Saturday, September 10, 2011

This is the Blog for ARH 608 at the Academy of Art. Please post your thoughts on the reading here. Be sure your posts are original posts, not comments. That way we can all see them.

1 comment:

  1. “Programming the Urban Surface” by Alex Wall incorporates concepts of using the landscape as an active surface, connecting functions and programs, and organizing the changing activities and elements of the urban space. Before I had thought of landscape as a more static element but Wall incorporates the landscape in a connective capacity that contributes to a relationship with the evolving site conditions.
    When Wall discussed “green” design he brought up the Melun-Senart in France by Koolhaas and OMA in 1987. What made this project sustainable was its adaptability over time.
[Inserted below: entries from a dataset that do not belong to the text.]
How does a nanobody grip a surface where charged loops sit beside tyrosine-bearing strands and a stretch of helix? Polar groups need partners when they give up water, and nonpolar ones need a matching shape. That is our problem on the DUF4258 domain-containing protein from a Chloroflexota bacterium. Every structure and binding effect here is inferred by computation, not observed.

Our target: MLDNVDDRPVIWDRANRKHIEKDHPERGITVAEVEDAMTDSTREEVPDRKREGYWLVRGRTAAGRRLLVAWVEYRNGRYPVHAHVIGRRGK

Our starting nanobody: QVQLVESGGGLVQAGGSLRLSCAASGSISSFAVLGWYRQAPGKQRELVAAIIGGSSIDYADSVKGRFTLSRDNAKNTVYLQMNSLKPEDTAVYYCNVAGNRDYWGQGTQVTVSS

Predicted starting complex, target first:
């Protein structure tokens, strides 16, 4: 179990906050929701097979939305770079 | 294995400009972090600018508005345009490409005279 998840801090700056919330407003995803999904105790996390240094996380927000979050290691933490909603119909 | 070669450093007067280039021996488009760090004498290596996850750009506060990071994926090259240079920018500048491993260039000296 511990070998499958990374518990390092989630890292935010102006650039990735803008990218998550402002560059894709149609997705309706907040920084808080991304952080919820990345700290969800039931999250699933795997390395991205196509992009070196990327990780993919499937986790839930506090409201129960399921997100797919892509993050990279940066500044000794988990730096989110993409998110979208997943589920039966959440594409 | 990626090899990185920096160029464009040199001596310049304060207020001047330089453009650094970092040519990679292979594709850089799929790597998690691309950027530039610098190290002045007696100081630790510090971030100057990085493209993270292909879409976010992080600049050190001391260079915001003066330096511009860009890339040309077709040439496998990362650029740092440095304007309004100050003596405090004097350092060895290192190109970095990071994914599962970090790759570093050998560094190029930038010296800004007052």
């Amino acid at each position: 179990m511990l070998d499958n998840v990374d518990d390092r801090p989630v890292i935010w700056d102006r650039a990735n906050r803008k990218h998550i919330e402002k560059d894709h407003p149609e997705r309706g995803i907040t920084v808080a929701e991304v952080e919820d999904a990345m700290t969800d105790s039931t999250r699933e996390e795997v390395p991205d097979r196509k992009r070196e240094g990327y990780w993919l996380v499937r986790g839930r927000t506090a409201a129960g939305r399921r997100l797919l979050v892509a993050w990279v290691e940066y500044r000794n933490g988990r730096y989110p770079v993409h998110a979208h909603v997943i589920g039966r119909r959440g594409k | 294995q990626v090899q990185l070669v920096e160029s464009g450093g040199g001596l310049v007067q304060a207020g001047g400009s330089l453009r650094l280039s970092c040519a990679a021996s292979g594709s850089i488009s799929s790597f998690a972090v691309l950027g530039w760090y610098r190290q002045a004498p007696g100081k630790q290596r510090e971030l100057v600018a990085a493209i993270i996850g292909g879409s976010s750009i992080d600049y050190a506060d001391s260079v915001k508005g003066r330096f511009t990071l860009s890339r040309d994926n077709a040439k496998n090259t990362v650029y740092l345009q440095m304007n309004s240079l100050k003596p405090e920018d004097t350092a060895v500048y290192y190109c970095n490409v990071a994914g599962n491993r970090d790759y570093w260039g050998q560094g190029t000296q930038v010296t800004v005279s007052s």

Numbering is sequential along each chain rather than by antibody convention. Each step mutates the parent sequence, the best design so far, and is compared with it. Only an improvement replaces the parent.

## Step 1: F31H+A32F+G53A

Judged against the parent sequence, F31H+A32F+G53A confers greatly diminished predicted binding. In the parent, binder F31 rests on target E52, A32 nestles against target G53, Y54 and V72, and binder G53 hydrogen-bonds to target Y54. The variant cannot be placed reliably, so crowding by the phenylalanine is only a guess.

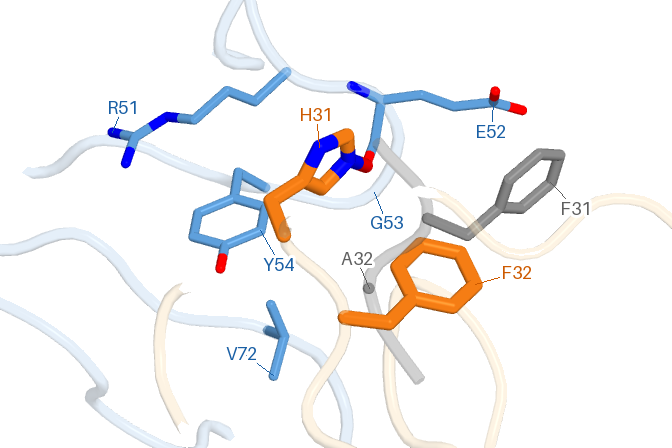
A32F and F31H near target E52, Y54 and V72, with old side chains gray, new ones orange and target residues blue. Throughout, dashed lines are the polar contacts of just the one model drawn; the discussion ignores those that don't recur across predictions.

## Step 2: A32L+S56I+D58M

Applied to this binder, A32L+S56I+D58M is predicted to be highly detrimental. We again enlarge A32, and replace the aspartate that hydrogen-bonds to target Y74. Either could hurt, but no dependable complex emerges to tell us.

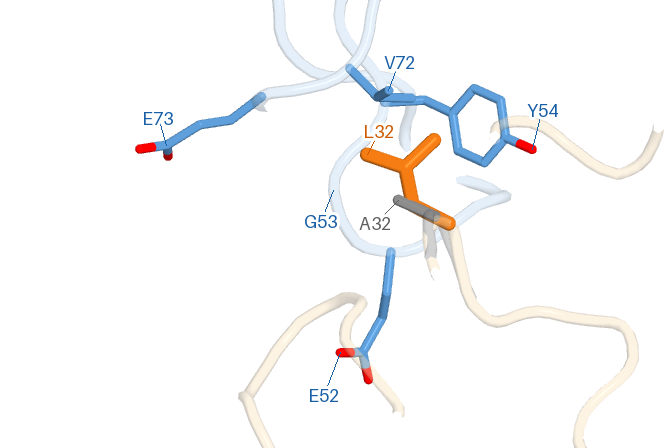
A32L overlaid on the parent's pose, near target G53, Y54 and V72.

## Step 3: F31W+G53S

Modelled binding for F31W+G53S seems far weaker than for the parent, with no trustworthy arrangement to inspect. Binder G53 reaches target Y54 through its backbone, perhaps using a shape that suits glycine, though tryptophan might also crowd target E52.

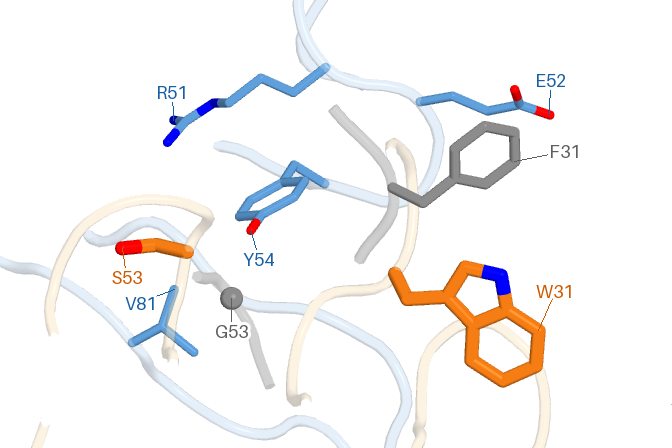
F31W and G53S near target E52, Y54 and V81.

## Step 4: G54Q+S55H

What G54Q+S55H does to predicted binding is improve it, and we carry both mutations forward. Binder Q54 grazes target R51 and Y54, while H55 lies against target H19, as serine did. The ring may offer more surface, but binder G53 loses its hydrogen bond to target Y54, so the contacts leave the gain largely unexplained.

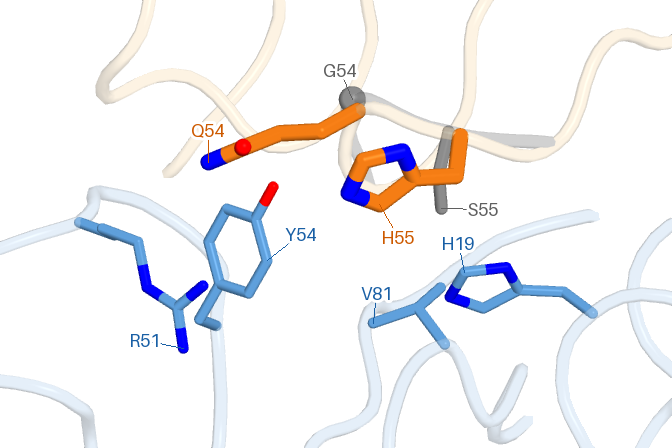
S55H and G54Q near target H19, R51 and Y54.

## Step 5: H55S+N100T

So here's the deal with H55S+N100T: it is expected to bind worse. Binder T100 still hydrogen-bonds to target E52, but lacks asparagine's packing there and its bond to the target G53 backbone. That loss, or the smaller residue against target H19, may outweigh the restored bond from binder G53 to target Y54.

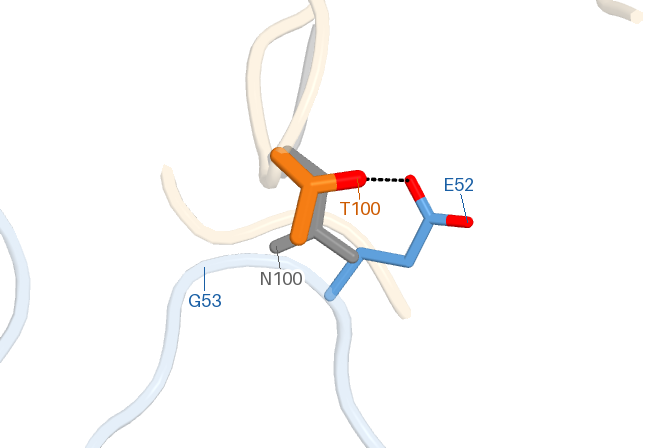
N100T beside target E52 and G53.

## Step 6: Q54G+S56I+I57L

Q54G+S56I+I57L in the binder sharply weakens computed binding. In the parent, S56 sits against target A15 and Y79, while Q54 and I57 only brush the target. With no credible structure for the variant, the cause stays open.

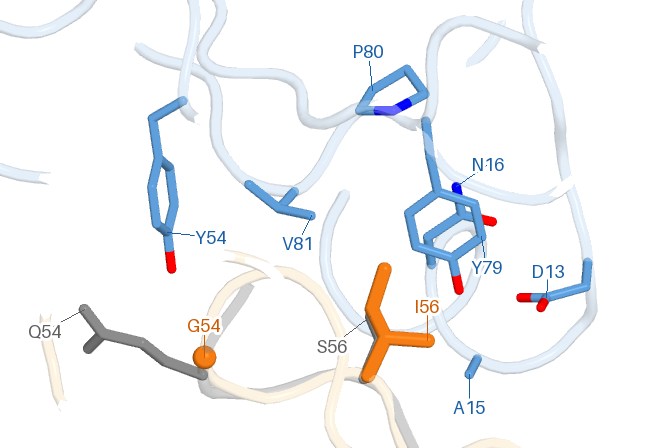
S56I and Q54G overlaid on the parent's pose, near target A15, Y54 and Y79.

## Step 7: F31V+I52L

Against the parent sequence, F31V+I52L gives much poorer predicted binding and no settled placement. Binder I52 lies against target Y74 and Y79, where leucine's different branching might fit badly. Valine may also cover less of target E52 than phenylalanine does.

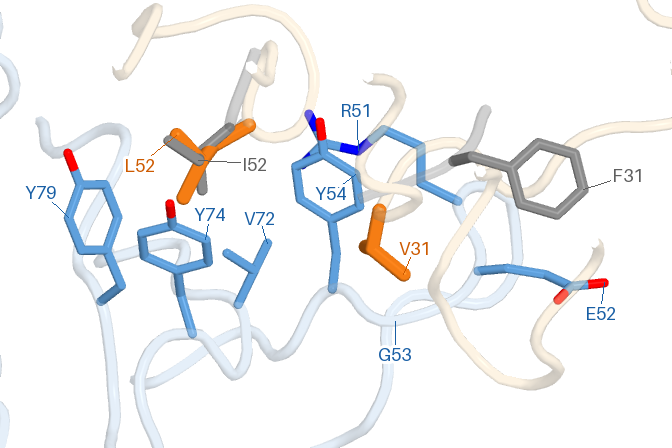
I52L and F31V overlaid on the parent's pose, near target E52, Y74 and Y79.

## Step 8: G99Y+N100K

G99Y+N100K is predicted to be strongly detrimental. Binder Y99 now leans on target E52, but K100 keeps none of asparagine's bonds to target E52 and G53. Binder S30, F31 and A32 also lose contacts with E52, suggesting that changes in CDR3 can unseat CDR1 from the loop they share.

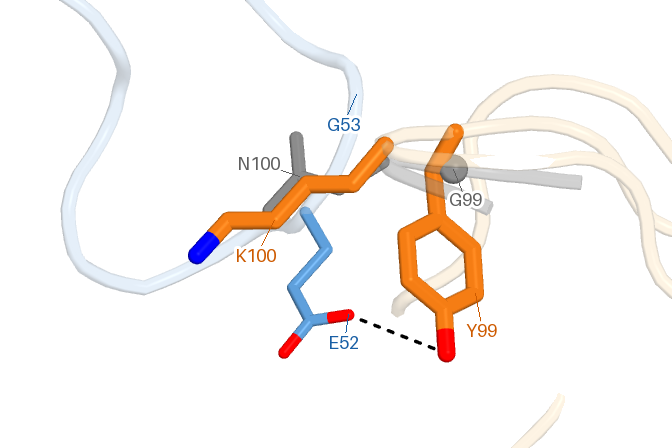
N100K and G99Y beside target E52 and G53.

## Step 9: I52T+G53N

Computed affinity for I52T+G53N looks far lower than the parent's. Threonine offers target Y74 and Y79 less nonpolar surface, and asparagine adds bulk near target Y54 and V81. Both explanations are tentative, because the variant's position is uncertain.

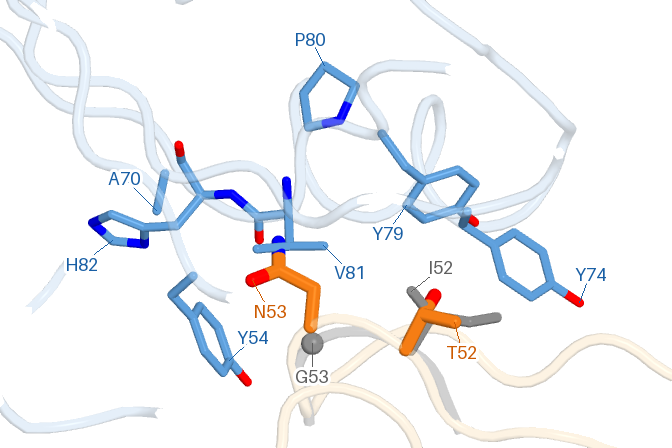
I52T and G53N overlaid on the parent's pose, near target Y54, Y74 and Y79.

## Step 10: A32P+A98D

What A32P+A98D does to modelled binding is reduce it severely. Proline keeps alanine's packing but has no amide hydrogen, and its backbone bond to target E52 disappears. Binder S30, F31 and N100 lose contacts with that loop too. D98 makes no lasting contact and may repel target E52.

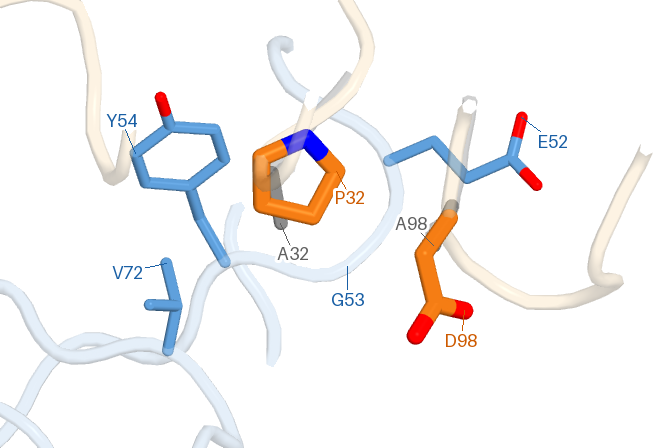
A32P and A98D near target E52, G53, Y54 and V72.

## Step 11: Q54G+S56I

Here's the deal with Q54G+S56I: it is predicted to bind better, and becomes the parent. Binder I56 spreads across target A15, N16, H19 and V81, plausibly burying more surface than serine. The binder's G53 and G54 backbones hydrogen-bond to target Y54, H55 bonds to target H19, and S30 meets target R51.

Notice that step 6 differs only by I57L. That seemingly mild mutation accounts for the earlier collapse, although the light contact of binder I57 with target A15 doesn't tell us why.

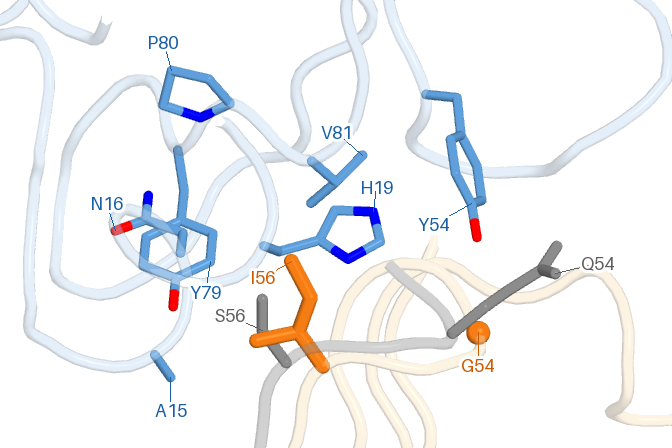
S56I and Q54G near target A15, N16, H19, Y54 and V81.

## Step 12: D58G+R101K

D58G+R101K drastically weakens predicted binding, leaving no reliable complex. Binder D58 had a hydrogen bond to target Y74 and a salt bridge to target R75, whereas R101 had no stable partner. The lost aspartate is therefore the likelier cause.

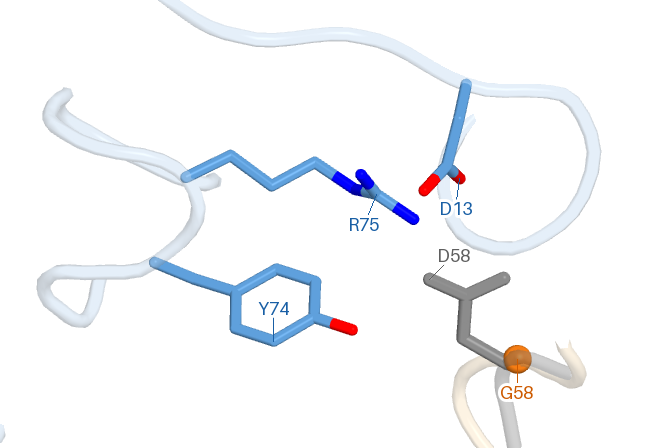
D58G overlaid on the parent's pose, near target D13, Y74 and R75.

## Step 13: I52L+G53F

By shifting concentration from building planning and placement, to a concentration on voids, adaptations can be easily made for future developments. I had not thought of green architecture in this way before. Typically green architecture applied to material concepts exclusively, but the idea of utilizing the site in an adaptable way to encourage sustainability is new to me.
    This idea works with the notion that instead of creating new projects in pristine sites, the role of the architect may adapt, with the urban landscape, to incorporate projects that involve the transformation of pre-existing buildings. If projects took into account sustainable site factors such as the Koolhass project, then the function of design would become more about transformation and less about destruction and the accompanying creation.